EXERCISE DETAILS
If a line in the listing below includes the string "from", pull it out.

DATA EXTRACT
*****

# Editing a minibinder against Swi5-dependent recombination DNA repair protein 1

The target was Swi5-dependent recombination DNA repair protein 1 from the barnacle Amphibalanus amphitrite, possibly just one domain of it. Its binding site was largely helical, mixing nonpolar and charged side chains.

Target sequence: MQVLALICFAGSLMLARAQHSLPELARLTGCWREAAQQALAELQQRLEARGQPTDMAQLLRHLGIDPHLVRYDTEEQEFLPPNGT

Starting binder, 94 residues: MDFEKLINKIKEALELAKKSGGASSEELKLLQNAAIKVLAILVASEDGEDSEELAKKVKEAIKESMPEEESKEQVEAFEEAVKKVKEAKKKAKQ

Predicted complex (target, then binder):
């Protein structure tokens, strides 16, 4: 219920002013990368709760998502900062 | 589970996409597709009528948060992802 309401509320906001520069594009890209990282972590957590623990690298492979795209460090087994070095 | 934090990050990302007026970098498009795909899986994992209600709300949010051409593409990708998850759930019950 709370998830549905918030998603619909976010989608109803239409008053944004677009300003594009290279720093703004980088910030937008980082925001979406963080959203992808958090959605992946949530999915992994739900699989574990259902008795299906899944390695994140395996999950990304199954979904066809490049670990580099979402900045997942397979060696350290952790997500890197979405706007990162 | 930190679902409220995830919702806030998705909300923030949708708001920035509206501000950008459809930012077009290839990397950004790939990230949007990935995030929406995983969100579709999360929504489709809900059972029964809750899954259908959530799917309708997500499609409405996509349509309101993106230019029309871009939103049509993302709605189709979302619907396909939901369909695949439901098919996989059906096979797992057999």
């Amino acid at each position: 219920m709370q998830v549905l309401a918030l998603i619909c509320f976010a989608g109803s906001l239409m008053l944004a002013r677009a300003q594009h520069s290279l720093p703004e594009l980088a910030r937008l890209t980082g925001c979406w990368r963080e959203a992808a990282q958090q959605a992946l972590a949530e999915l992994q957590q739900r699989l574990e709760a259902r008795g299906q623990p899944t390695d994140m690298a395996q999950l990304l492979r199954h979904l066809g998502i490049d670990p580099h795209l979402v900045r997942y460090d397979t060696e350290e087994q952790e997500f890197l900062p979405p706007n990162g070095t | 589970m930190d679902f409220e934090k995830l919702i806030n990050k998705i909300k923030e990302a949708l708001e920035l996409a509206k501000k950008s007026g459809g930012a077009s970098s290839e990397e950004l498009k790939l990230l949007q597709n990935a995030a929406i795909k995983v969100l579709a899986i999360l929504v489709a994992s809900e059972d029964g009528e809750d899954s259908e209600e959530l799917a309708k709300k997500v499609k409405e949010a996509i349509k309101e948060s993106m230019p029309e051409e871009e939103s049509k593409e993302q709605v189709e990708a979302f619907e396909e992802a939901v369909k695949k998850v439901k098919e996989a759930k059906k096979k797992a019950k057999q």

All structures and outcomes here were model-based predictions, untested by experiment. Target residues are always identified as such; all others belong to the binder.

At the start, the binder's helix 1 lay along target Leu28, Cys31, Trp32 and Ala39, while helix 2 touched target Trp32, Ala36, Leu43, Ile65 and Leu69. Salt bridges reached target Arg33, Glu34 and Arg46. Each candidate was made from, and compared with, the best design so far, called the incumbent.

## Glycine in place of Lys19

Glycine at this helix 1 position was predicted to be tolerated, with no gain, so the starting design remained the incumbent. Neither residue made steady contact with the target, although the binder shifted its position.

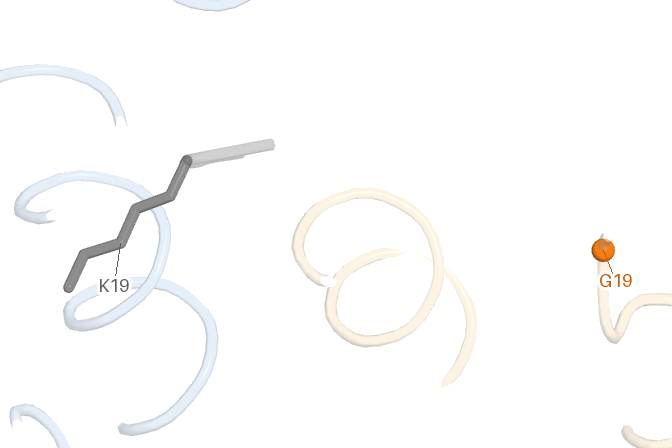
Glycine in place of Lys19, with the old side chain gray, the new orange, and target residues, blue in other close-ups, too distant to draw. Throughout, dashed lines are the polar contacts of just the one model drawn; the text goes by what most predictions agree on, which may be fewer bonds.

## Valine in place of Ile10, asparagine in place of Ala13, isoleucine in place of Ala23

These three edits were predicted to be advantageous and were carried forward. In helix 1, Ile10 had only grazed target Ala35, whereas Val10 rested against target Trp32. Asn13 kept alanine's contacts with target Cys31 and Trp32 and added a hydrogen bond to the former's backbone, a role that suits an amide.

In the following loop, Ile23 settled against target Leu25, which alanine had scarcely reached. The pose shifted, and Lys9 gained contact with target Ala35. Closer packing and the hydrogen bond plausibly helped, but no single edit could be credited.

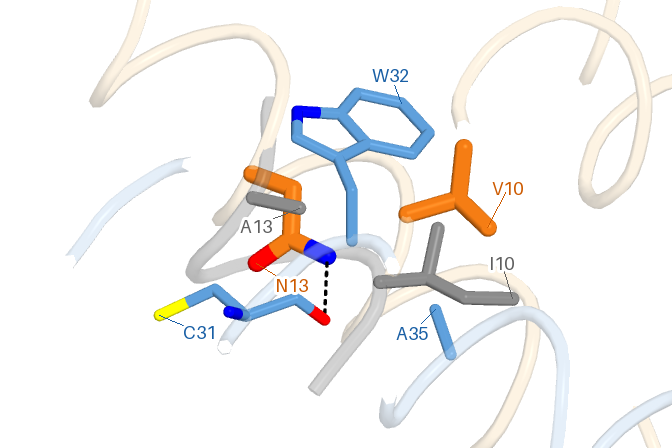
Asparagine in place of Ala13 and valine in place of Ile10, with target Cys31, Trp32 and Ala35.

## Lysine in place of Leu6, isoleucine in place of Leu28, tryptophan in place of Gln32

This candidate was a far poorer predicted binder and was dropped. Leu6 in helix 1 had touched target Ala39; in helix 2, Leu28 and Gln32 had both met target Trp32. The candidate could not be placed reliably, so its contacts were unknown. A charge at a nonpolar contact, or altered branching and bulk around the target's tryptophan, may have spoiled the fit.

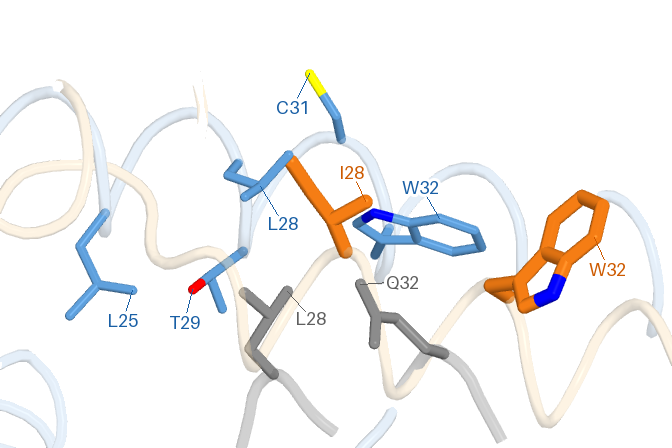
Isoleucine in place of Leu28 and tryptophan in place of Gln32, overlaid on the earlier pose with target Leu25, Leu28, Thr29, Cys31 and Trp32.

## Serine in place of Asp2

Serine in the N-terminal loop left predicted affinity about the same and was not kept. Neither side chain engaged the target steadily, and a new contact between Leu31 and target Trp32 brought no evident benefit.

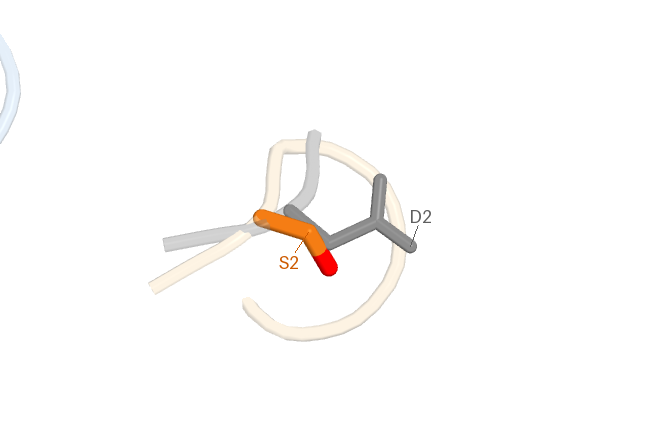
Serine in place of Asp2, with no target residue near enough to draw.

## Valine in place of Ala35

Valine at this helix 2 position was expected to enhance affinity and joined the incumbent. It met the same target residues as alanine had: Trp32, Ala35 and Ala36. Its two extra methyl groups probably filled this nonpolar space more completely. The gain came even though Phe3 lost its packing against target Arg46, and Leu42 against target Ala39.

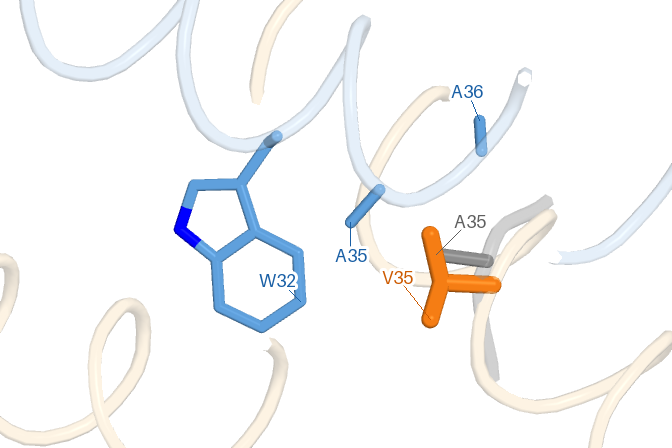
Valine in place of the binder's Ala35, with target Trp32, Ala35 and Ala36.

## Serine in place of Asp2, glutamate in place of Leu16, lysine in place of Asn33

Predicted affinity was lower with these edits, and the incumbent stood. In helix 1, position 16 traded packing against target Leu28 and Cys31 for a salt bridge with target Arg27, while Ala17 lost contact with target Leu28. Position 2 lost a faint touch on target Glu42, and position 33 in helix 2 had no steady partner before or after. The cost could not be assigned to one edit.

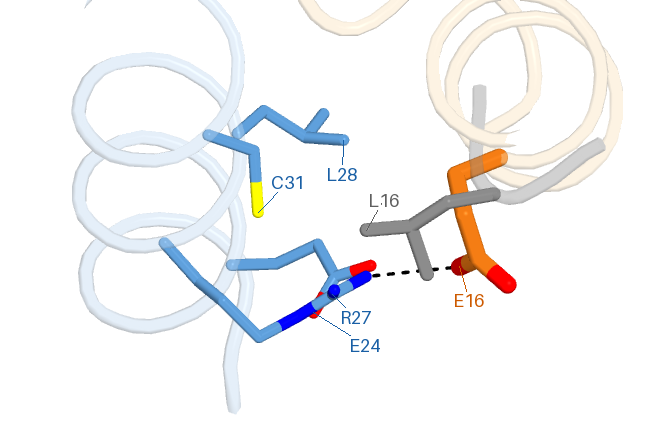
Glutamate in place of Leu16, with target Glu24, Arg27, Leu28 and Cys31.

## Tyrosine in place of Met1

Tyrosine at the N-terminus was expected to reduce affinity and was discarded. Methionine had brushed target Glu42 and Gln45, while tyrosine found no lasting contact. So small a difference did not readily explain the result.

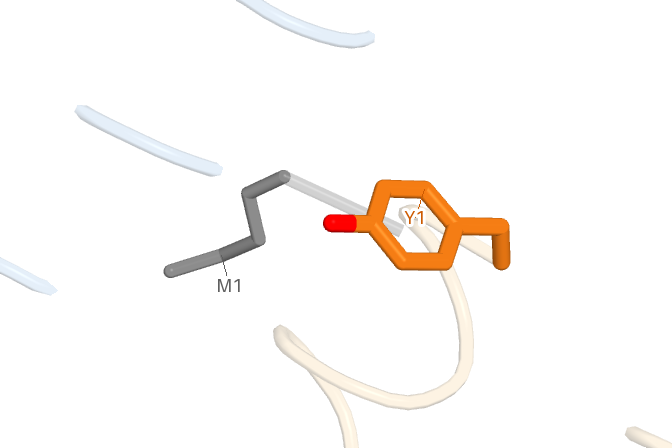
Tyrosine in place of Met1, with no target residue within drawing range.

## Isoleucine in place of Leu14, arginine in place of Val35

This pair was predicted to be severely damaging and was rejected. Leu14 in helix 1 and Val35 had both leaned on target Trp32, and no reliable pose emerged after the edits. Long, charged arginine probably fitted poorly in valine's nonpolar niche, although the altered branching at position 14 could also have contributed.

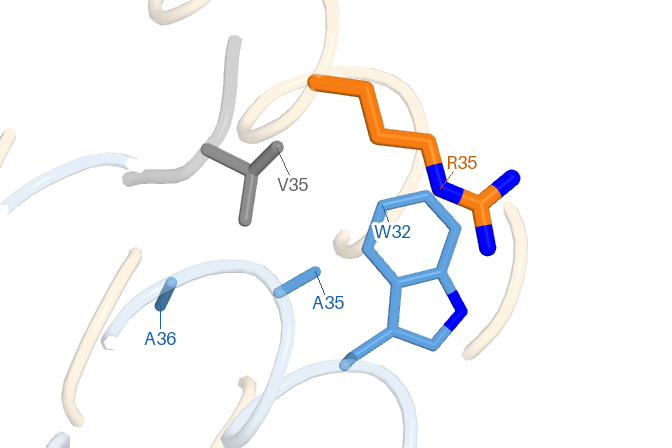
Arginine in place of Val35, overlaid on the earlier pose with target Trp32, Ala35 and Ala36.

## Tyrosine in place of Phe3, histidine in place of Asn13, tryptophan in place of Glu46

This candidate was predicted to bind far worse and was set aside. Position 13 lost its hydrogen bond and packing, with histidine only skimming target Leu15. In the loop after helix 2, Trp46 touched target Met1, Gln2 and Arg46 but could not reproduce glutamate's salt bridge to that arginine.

*****

ANSWER TO THE PROBLEM
The target was Swi5-dependent recombination DNA repair protein 1 from the barnacle Amphibalanus amphitrite, possibly just one domain of it. Its binding site was largely helical, mixing nonpolar and charged side chains.
At the start, the binder's helix 1 lay along target Leu28, Cys31, Trp32 and Ala39, while helix 2 touched target Trp32, Ala36, Leu43, Ile65 and Leu69. Salt bridges reached target Arg33, Glu34 and Arg46. Each candidate was made from, and compared with, the best design so far, called the incumbent.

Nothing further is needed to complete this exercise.